• _Prompt_
Where the line containing "L87V beside target" appears in the records below, begin there and write out each line exactly until the last one, and nothing more.

• _Source information_

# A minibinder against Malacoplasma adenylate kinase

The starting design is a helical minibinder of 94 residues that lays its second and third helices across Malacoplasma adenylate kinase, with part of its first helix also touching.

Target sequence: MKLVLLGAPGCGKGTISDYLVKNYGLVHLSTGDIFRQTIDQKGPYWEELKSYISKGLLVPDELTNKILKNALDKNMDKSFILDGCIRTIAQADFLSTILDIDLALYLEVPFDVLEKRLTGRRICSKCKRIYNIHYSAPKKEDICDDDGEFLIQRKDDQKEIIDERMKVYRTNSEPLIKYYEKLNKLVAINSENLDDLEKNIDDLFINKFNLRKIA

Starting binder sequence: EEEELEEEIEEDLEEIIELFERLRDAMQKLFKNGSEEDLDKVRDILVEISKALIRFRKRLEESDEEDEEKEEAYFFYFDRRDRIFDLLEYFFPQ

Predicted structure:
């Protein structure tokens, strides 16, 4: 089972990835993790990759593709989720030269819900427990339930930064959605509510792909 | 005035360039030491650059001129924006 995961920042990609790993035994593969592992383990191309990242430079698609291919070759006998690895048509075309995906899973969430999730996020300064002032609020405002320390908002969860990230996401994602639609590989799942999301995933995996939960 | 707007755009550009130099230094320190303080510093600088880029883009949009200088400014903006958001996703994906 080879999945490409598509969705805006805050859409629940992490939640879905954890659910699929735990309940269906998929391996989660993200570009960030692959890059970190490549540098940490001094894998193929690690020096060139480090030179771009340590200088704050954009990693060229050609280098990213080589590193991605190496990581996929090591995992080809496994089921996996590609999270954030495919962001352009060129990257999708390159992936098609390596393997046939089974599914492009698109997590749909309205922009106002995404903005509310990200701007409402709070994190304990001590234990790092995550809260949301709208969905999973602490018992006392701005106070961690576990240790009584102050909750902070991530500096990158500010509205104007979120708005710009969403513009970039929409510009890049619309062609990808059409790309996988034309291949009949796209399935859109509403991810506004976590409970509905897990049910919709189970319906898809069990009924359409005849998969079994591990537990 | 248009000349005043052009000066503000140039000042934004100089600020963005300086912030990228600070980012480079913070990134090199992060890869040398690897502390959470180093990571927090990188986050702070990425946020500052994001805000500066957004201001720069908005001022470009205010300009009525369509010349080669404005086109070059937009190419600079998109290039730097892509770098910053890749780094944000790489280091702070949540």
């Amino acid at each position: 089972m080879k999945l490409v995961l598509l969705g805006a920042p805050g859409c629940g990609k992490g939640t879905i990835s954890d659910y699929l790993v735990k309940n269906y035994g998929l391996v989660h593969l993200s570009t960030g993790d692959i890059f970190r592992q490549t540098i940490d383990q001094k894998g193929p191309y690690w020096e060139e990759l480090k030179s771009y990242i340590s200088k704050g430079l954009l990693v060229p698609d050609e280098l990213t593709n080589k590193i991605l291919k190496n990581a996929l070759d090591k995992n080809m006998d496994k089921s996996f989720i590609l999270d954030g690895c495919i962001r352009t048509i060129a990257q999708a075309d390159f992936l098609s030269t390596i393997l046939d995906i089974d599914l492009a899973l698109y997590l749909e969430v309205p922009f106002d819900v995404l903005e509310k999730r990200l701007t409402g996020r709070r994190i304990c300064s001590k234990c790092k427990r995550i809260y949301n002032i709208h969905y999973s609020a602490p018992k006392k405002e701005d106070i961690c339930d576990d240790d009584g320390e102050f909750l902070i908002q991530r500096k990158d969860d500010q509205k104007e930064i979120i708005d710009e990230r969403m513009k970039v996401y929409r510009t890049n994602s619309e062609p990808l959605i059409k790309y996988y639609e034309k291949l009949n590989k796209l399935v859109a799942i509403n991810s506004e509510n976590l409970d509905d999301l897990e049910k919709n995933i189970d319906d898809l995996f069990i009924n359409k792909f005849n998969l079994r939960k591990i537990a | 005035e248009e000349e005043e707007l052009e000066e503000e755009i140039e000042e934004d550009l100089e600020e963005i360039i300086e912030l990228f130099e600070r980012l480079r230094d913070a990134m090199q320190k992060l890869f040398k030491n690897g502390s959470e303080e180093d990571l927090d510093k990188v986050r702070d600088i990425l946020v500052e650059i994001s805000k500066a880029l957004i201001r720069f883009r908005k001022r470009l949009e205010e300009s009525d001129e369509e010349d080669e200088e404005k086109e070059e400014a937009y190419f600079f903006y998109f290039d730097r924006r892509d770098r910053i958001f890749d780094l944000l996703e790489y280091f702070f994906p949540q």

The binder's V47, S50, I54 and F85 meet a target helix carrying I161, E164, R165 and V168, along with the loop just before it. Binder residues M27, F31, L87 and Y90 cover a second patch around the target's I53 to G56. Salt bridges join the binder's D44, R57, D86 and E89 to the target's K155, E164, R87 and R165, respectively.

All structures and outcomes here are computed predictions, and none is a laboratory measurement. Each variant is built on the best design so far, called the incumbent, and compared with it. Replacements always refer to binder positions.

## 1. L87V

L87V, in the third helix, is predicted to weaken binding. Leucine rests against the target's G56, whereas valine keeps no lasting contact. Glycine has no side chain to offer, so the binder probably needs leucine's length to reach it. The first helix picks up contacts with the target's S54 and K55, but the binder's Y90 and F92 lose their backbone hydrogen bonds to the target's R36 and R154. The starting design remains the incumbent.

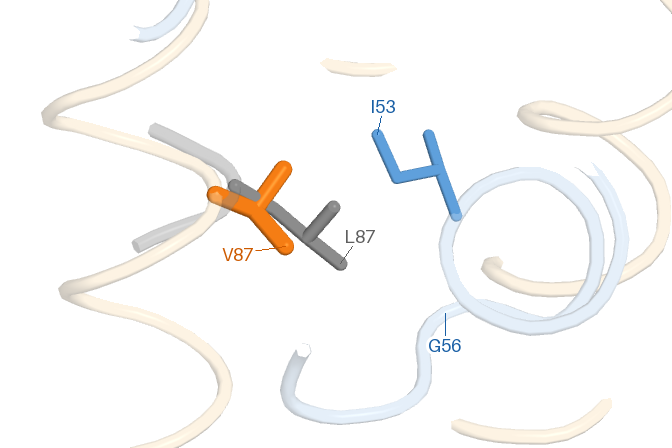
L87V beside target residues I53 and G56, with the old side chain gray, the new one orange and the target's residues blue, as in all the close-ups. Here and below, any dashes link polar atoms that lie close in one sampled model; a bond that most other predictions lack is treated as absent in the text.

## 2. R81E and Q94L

• _Response_
L87V beside target residues I53 and G56, with the old side chain gray, the new one orange and the target's residues blue, as in all the close-ups. Here and below, any dashes link polar atoms that lie close in one sampled model; a bond that most other predictions lack is treated as absent in the text.

## 2. R81E and Q94L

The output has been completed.